Role of Von Willebrand Factor in Female Carriers from an Extended Family with Mild Hemophilia A

Background: Hemophilia A (HA) is an X-linked disorder that primarily affects males, although female carriers can exhibit bleeding phenotypes. Factor VIII activity levels (FVIII:C) in XX females are influenced by X chromosome inactivation (XCI), a process that silences each parental X in a proportion of cells. XCI skewing can decrease FVIII expression by preferentially inactivating the normal X chromosome. FVIII:C is further modulated by factors such as ABO blood groups and von Willebrand factor (VWF). The D’/D3 domain of VWF binds circulating FVIII protein, preventing proteolytic degradation. In type 2 Normandy von Willebrand disease (2N VWD), D’/D3 mutations decrease affinity to FVIII and result in bleeding events similar to mild/moderate HA. Variants in VWF also affect the pharmacokinetics of recombinant FVIII. Current clinical screening tests detect the 3 VWF mutations responsible for >90% of 2N, but report variants not directly responsible for 2N as clinically benign. However, common polymorphisms are known to affect FVIII:C in normal individuals. Therefore, a better understanding of how specific alterations in VWF modulate HA phenotype is necessary to interpret clinical presentation and refine management with factor concentrates. This is particularly important in HA individuals carrying mild/moderate mutations. To evaluate VWF variants in HA carriers, we focused on an extended pedigree that includes four obligate carriers from a family with mild/moderate HA (FVIII: p.Ala723Thr). FVIII:C varied and largely correlated with XCI skewing. Nevertheless, the FVIII:VWF interaction prompted us to identify VWF gene variants that could further modulate FVIII:C and contribute to bleeding in this family.

Methods: To identify D’/D3 VWF variants that impact FVIII binding, primers were designed to amplify exons 17-20 and 24-27 on chromosome 12. A chromosome 22 pseudogene, with 97% identity to VWF exons 24-34, complicated primer design. Primers specific to VWF were selected by targeting regions that differed from the pseudogene and were verified by digestion with a restriction enzyme unique to each chromosome 12 exon. The PCR products were amplified and sequenced from the four female carriers and a control male relative.

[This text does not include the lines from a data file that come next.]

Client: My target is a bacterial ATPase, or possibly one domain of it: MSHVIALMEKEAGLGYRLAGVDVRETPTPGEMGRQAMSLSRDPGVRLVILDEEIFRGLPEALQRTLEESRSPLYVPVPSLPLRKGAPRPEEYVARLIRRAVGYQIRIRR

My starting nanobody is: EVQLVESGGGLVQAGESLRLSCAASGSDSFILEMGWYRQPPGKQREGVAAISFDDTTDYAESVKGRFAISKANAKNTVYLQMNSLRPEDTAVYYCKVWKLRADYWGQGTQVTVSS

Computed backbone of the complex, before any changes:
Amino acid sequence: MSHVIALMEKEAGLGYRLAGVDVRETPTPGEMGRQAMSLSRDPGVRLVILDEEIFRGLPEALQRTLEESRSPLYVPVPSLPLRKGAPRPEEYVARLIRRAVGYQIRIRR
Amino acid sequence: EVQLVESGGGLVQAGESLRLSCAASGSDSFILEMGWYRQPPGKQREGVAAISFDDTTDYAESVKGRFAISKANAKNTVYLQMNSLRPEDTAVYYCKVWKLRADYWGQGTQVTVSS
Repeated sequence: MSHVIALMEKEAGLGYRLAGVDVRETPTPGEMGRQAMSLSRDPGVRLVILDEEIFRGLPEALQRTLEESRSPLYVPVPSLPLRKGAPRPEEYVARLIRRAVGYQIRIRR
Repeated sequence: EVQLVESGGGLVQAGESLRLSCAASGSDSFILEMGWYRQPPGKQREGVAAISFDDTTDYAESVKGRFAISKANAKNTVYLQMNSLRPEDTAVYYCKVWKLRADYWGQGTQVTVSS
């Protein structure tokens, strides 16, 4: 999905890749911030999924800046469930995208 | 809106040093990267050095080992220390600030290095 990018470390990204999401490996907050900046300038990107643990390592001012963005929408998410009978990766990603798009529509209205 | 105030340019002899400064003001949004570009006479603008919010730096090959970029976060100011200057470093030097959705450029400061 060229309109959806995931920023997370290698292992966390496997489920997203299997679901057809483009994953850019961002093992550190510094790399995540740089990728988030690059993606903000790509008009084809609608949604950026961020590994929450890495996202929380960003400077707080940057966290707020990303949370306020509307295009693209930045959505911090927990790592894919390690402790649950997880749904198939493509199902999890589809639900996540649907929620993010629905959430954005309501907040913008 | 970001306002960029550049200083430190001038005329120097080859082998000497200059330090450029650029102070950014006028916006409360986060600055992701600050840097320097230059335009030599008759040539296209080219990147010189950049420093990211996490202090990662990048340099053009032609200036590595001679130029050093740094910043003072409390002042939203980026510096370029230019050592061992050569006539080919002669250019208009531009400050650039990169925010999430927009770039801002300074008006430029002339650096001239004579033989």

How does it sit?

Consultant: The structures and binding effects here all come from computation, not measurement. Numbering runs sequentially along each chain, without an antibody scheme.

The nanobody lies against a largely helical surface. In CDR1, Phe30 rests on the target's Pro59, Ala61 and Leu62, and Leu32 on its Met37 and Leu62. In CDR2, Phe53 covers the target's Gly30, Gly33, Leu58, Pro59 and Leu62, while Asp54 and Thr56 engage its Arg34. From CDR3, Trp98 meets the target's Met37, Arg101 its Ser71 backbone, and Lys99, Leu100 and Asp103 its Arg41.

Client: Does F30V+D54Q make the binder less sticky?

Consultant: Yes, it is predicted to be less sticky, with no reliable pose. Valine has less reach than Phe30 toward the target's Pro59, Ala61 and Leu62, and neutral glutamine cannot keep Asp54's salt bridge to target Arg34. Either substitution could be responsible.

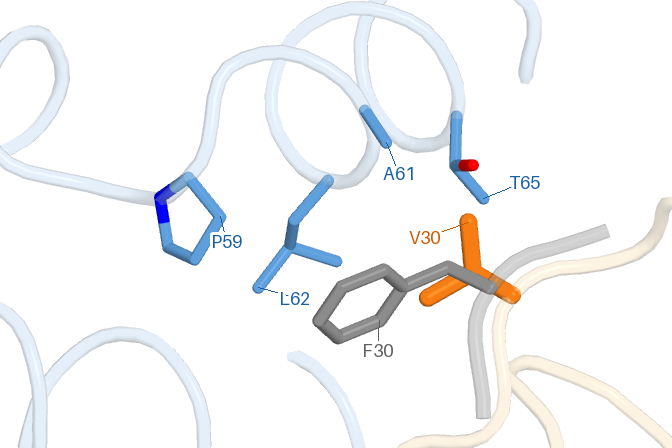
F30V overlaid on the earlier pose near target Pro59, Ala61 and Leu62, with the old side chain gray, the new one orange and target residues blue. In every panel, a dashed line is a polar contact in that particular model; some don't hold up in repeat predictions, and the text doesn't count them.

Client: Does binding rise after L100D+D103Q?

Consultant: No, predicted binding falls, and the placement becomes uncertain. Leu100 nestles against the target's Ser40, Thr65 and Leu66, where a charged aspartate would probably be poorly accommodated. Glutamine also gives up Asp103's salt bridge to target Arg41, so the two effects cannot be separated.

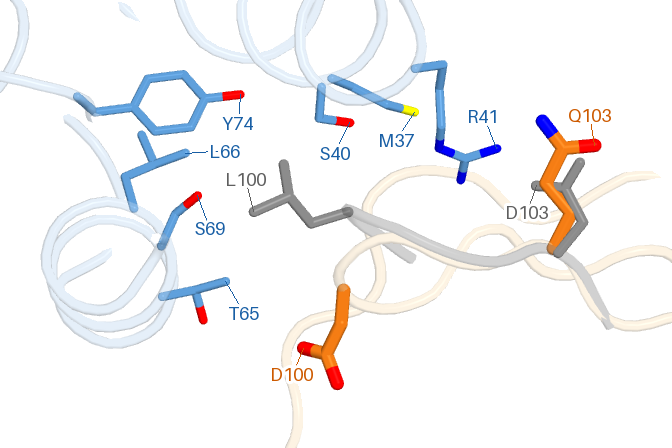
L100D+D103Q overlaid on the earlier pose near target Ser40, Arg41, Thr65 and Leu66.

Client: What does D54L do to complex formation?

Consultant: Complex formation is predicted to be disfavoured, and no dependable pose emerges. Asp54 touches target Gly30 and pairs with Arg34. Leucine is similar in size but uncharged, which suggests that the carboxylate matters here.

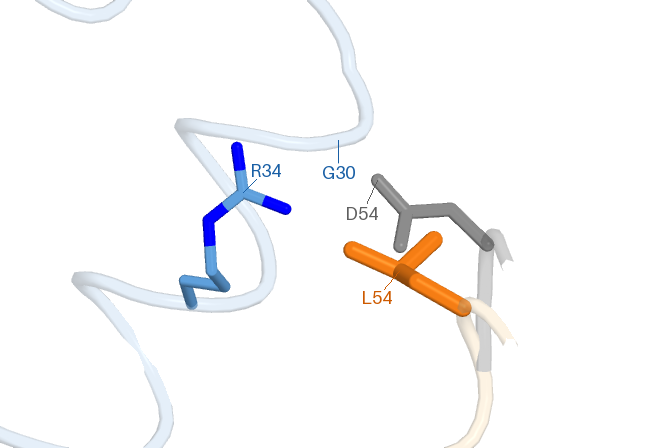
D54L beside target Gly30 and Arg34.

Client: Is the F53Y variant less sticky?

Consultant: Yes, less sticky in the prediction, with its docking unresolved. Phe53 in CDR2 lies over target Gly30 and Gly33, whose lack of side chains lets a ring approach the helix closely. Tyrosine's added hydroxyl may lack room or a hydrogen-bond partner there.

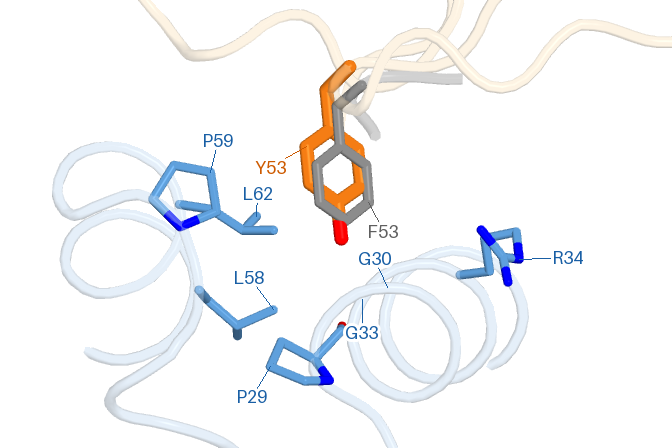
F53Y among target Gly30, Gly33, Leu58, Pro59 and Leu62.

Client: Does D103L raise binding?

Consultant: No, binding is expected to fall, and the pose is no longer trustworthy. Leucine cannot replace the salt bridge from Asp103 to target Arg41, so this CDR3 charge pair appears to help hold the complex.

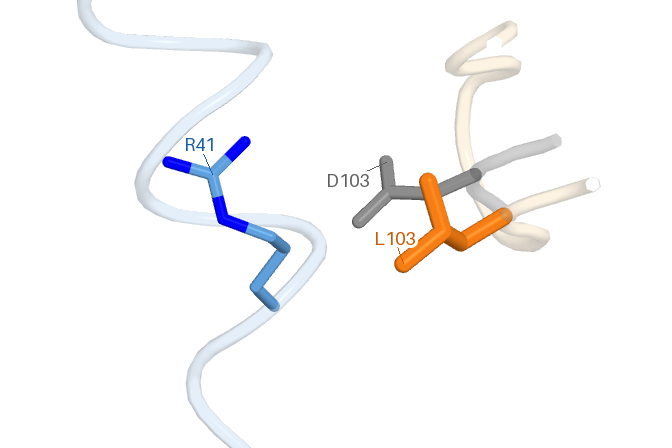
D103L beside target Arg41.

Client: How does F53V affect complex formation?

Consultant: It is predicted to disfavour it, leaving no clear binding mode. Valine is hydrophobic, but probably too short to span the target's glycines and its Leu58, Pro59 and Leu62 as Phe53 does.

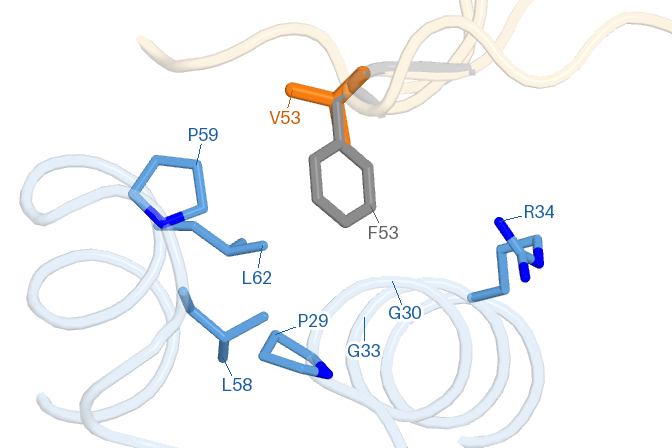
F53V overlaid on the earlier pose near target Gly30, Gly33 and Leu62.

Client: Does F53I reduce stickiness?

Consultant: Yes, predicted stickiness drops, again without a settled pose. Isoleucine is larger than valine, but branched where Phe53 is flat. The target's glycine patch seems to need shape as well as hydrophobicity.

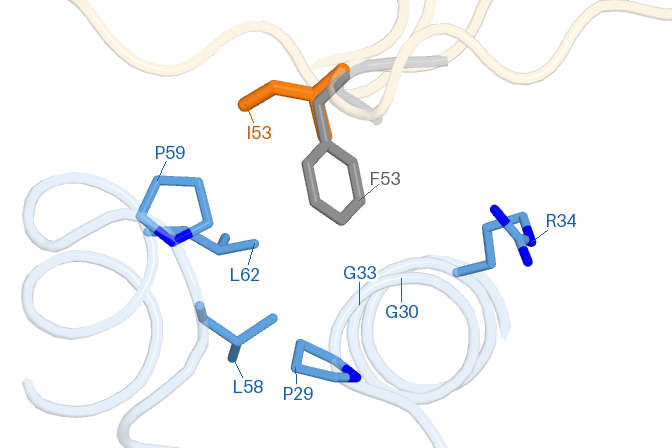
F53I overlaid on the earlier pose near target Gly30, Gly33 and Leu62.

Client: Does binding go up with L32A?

Results: After excluding the three most common mutations responsible for 2N, seven other variants were identified. Four of these were intronic polymorphisms and a synonymous variant at p.Asn1138 not associated with VWD and presumed to be clinically benign. All but one of these have been described in normal individuals. Two females were heterozygous for missense variant rs1063856 (p.Thr789Ala) and synonymous polymorphism rs1063857 (p.Tyr795=) that are in linkage disequilibrium and are likely to impact FVIII:C and VWF antigen (VWF:Ag) levels. These common variants, found in up to 36% of Caucasians and 58% of African Americans, are reported to increase VWF:Ag and FVIII:C jn heterozygotes (9 IU/dL and 7 IU/dL respectively). Neither ABO blood groups nor XCI skewing could fully explain the differences in FVIII:C activity observed with this variant.

Conclusions: We propose that VWF variants rs1063856/rs1063857 may contribute to FVIII:C differences between two females in the pedigree with similar XCI skewing. We conclude that consideration of VWF variants is important for fully understanding bleeding phenotype and treatment responses in female carriers and males in families with mild/moderate HA. These findings support the need for expanded studies into the role of FVIII and VWF variant interactions in additional unrelated HA individuals.